Quantum mechanics' uncertainty principle
By Ryan Ng
Let’s imagine a hypothetical electron gun. A gun that shoots electrons, towards a wall. Because of quantum physics, it happens that the electron will shoot in a random direction; we cannot aim this electron gun perfectly.
We have a small detector on that wall all the way to the left. If the electron hits the detector, it will make a “click” sound. We’d like to determine what the probability is of the electron hitting the spot the detector is at. So we’ll shoot the gun many times, calculating the probability by taking the ratio between the total clicks heard and the total gunshots. We’ll move the detector slightly to the right, then repeat. The results will resemble a normal distribution centered at the middle of the wall.
Next, we’ll add another wall between the electron gun and the previous wall. This wall will have a small hole in it—so the electron must pass through the point the hole is at, then hit the wall. We’ll do the same thing, as above, finding the probability distribution. Then, we’ll move the hole on the in-between wall to a different location on the wall, and try again. We’ll get something like the following:
Feynman’s Lectures on Physics
We see the distributions P1 and P2, for the experiments we did with hole 1 and hole 2. These make sense. Then, we hypothesize that if we had both holes open, not just one at a time, we’d get the distribution in (c), which is simply both added together. In reality, however, with both holes open, the distribution looks like the following diagram, at (c):
Feynman’s Lectures on Physics
This doesn’t make any sense. To further investigate this, let’s put a light source right next to the wall:
Feynman’s Lectures on Physics
We’ll do the same as before, but having both holes open and counting separately when we see an electron pass through Hole 1 and Hole 2. Watching the experiment with light, we see that the electrons don’t split apart—they do pass through either hole. But now, our total distribution looks like, on the very right:
Feynman’s Lectures on Physics
So by adding light, we’ve lost our old erratic wave distribution entirely. When we remove the light, the old jagged distribution comes back. It turns out that the photons from the light interfere with the electron: when the photons hits the electron, the electron gets redirected. The electric field of the light acting on the electron will also influence its trajectory.
What if we dim our light source? Weaker light waves could possibly disturb the electron less. The result of this, is that sometimes, we don’t even see the electron pass by, even when we hear a click on the detector. This is because the photons are now sent less frequently; the electron would’ve passed through the hole when a photon wasn’t there.
There is one last way we could change the light source, by decreasing the light’s frequency. The momentum of a photon is inversely proportional to its frequency, in p = hf; this essentially means we’re making the photons slower. However, this now causes the electron to be blurry as it passes through either hole.
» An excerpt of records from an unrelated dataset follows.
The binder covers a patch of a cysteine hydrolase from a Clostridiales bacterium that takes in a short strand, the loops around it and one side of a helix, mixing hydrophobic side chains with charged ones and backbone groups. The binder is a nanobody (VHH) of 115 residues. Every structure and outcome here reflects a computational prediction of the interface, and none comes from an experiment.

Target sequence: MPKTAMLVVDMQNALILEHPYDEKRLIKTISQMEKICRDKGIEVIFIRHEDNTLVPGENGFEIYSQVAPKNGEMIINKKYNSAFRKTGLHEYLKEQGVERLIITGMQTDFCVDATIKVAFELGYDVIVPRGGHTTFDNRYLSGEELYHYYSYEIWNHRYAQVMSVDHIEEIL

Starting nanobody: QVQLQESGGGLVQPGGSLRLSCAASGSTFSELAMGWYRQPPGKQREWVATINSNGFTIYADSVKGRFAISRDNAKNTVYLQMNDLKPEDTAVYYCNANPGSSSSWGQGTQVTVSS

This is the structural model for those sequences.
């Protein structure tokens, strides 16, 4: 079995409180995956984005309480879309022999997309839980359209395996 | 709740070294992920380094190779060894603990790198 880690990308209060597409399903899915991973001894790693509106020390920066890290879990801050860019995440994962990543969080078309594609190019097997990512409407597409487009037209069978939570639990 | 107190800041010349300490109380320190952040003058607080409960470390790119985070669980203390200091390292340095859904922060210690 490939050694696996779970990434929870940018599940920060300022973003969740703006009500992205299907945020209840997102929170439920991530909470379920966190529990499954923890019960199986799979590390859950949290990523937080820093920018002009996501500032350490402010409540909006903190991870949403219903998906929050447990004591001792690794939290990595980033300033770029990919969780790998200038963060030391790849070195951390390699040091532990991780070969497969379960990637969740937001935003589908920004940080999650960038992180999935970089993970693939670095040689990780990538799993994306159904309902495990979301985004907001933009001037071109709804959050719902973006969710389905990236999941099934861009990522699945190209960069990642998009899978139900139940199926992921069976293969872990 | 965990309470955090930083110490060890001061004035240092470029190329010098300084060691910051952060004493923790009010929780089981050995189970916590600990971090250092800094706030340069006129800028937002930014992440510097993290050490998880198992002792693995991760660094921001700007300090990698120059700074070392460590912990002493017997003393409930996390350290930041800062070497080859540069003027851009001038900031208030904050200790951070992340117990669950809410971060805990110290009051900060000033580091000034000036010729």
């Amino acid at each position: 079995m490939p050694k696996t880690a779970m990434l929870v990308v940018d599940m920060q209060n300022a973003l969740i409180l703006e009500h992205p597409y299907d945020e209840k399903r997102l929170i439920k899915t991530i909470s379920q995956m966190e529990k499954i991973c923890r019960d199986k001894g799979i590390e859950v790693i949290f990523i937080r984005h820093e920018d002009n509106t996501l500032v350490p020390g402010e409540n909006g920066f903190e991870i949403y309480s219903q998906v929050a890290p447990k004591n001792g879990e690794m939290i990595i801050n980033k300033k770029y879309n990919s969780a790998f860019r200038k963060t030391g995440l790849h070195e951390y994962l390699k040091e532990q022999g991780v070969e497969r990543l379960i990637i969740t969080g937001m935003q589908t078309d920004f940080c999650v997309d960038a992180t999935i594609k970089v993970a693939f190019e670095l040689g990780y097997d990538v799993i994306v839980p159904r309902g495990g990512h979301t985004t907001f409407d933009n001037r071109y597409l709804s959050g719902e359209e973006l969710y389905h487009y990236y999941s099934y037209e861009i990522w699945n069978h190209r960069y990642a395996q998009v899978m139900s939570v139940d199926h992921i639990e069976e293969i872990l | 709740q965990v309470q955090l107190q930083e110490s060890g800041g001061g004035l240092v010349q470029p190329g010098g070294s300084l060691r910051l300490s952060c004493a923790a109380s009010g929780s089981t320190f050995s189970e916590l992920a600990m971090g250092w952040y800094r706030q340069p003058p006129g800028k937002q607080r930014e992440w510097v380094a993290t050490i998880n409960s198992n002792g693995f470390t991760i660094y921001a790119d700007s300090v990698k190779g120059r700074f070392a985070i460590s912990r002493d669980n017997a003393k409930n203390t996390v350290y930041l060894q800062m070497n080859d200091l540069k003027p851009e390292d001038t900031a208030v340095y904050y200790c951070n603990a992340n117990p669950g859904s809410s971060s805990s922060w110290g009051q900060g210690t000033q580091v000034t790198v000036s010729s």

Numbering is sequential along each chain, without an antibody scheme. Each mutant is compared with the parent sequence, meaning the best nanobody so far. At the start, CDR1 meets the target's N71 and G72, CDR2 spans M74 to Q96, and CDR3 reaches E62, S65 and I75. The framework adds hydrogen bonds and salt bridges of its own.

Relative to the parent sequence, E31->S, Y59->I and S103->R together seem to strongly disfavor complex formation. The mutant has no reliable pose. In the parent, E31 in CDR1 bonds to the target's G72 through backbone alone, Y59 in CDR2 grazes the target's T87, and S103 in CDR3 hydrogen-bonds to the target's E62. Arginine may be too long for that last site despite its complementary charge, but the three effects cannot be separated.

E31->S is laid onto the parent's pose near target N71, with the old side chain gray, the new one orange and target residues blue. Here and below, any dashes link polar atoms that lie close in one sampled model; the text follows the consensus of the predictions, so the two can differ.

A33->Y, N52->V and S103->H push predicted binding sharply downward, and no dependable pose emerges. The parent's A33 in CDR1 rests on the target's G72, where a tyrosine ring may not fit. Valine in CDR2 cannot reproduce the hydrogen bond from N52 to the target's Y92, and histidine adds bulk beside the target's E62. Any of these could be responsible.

This is because the photon’s wavelength is inversely proportional to its frequency: f = 1/λ, so p = h/λ. This means we’ve increased the wavelength of the light wave. A fundamental property of light is that, when we shine light on two objects next to each other, if the distance between them is less than the light’s wavelength, they are seen as being in the same place. In terms of our experiment, we see a big fuzzy flash that prevents us from determining which hole the electron went through. We cannot see the electron and get our strange pattern at the same time.
This is known as the uncertainty principle in quantum mechanics, discovered by Werner Heisenberg. When it is applied to our experiment, it says that we cannot tell which hole the particle went through, without interfering with the electron in a way that destroys the jagged wave pattern.
Though this is extremely counterintuitive, no one has thought of a way to get around this rule. This forms the basis of quantum mechanics.